* **Records supplied**
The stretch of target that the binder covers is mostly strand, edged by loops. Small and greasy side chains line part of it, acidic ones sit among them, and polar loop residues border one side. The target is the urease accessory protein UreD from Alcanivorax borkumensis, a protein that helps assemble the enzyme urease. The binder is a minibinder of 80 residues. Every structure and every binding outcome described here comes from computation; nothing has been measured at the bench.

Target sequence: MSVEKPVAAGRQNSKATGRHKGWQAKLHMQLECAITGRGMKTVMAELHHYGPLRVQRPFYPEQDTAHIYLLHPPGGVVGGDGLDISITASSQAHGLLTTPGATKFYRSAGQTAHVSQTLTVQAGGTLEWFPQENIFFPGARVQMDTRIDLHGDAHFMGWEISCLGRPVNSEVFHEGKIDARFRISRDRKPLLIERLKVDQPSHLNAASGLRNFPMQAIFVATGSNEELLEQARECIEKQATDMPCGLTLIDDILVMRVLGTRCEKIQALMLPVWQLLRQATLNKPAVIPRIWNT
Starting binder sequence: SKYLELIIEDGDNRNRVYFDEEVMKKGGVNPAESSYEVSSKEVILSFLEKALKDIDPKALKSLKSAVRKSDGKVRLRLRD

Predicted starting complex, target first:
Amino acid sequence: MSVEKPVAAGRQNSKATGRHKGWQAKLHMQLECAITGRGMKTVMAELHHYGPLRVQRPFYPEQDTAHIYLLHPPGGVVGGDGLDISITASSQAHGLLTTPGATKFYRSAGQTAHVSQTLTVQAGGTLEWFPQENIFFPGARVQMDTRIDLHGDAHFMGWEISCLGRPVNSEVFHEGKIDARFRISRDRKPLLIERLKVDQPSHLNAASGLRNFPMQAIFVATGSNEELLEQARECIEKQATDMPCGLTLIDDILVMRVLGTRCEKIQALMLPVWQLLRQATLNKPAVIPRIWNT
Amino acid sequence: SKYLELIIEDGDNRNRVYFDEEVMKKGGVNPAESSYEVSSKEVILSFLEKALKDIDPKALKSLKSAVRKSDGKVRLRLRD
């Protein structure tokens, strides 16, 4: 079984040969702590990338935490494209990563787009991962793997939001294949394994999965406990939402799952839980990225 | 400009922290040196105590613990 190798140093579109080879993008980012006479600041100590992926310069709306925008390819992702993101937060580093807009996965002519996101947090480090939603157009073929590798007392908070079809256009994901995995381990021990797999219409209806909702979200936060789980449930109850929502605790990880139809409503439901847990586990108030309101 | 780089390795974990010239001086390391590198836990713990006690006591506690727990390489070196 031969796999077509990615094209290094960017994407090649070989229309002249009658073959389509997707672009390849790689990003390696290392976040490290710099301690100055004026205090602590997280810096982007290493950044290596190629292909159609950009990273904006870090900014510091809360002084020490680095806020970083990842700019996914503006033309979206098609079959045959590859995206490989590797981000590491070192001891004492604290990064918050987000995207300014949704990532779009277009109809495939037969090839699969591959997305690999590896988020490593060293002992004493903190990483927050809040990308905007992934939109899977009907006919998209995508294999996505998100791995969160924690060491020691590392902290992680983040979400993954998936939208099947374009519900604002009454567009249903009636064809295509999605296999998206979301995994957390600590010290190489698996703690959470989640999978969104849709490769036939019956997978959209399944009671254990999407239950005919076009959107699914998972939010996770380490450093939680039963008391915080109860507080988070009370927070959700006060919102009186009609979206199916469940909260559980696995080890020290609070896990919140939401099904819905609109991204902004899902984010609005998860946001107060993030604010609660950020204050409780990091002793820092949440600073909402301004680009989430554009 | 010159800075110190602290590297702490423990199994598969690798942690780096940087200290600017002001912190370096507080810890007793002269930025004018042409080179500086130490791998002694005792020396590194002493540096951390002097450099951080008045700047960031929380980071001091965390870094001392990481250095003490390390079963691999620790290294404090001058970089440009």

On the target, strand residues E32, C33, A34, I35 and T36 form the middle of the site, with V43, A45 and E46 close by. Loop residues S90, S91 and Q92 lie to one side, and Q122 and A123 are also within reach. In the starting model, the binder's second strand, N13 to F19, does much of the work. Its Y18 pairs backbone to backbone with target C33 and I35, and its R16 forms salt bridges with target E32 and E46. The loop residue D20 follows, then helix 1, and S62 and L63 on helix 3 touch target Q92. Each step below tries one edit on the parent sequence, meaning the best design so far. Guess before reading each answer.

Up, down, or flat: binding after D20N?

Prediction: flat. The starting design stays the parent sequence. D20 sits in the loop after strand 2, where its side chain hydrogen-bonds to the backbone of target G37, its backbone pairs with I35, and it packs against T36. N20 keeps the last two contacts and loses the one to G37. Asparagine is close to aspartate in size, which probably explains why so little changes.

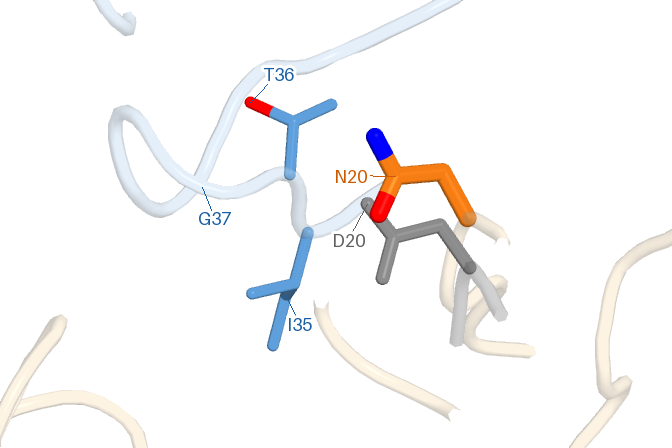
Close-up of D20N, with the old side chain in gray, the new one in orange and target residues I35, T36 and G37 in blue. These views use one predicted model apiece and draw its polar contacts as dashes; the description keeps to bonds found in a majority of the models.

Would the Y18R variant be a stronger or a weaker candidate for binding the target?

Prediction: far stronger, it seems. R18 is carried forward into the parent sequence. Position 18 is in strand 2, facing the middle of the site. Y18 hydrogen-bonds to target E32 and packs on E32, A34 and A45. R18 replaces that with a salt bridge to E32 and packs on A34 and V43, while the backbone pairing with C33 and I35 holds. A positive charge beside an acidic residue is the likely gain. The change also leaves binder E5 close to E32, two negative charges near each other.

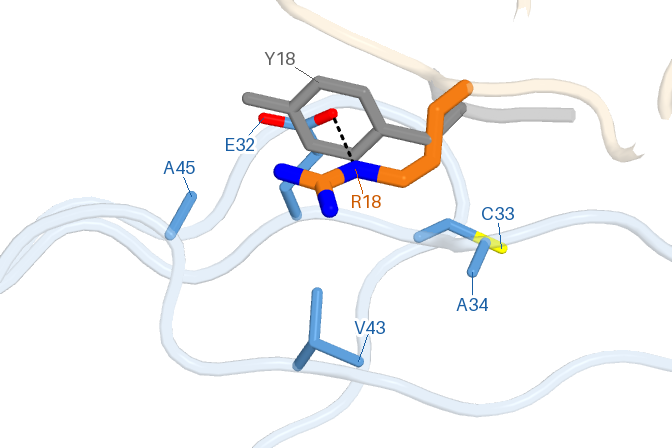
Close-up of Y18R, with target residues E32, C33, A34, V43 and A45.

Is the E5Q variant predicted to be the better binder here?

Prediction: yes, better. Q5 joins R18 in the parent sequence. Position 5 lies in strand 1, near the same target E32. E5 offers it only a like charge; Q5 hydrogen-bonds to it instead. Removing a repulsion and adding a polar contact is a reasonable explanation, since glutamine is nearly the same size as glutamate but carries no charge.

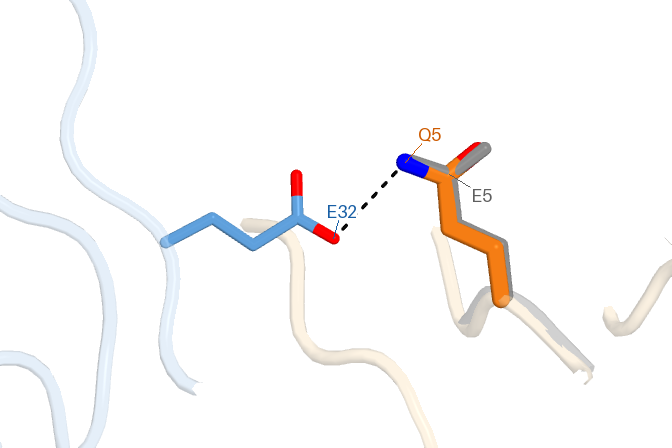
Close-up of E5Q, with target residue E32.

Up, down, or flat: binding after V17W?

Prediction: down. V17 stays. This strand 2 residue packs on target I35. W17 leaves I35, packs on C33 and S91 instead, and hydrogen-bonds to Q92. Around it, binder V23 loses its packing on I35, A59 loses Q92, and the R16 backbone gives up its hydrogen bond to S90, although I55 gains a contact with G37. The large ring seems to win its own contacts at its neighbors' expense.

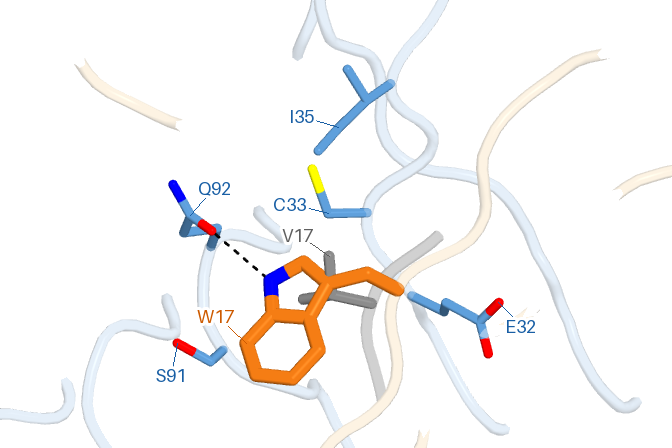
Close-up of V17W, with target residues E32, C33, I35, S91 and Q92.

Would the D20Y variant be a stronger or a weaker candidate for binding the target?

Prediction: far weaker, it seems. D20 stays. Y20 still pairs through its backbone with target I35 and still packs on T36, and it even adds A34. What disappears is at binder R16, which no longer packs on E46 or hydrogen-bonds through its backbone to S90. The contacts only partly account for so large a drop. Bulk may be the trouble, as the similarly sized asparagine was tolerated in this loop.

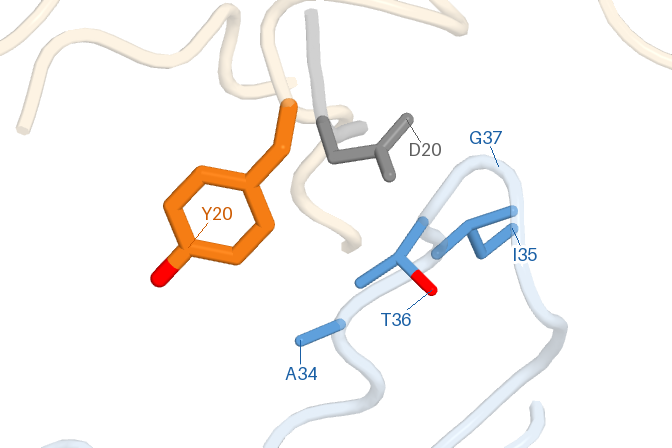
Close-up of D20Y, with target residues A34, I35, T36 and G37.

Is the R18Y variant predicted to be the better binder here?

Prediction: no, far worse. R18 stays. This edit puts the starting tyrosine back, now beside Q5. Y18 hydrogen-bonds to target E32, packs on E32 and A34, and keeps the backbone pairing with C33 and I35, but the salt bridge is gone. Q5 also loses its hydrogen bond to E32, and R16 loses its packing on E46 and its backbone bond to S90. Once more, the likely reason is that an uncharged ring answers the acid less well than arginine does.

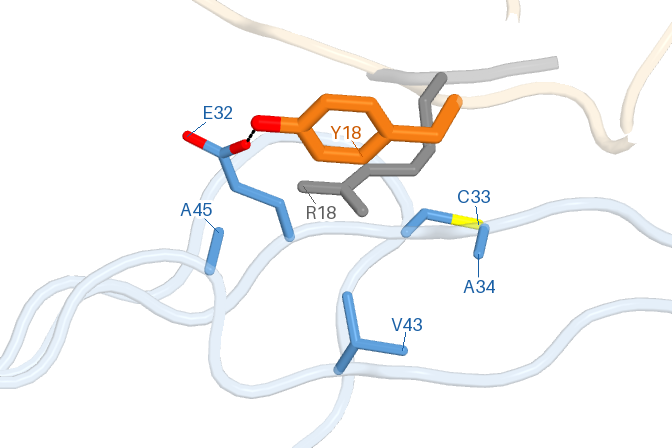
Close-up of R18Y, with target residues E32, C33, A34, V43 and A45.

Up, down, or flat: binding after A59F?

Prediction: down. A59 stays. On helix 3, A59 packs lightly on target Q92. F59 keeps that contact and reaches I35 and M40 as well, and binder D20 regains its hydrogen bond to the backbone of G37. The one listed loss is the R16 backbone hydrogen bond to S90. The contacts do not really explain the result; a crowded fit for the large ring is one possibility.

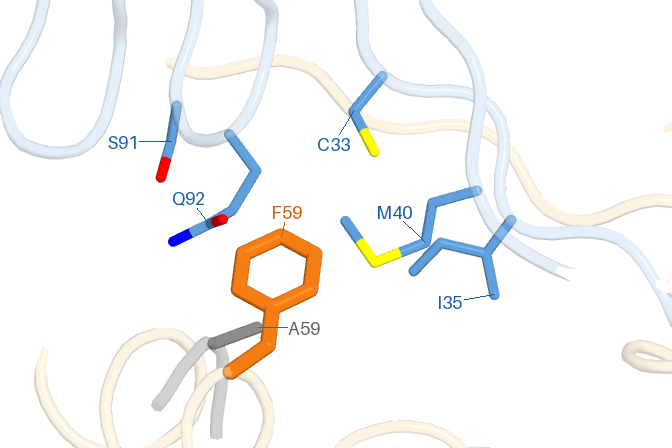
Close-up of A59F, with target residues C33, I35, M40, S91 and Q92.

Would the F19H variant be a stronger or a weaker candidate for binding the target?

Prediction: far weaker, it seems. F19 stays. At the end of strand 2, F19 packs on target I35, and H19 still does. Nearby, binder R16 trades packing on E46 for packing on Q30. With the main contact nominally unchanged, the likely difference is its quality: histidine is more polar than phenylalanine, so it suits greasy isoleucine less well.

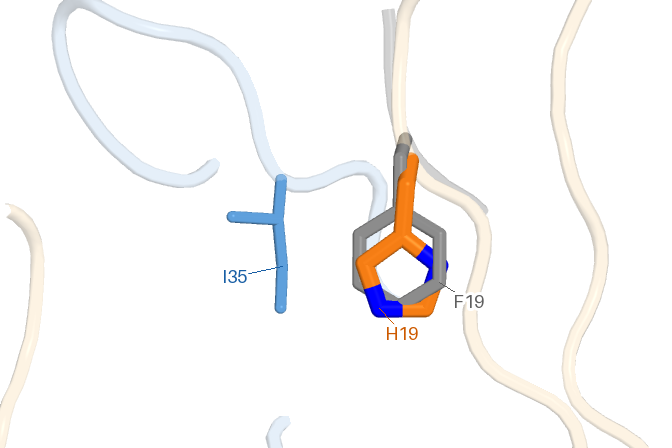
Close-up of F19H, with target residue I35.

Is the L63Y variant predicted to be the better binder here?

* **Work instructions**
For the material above, the answer must be only the number of lines holding the word "packing".

* **Solved exercise**
3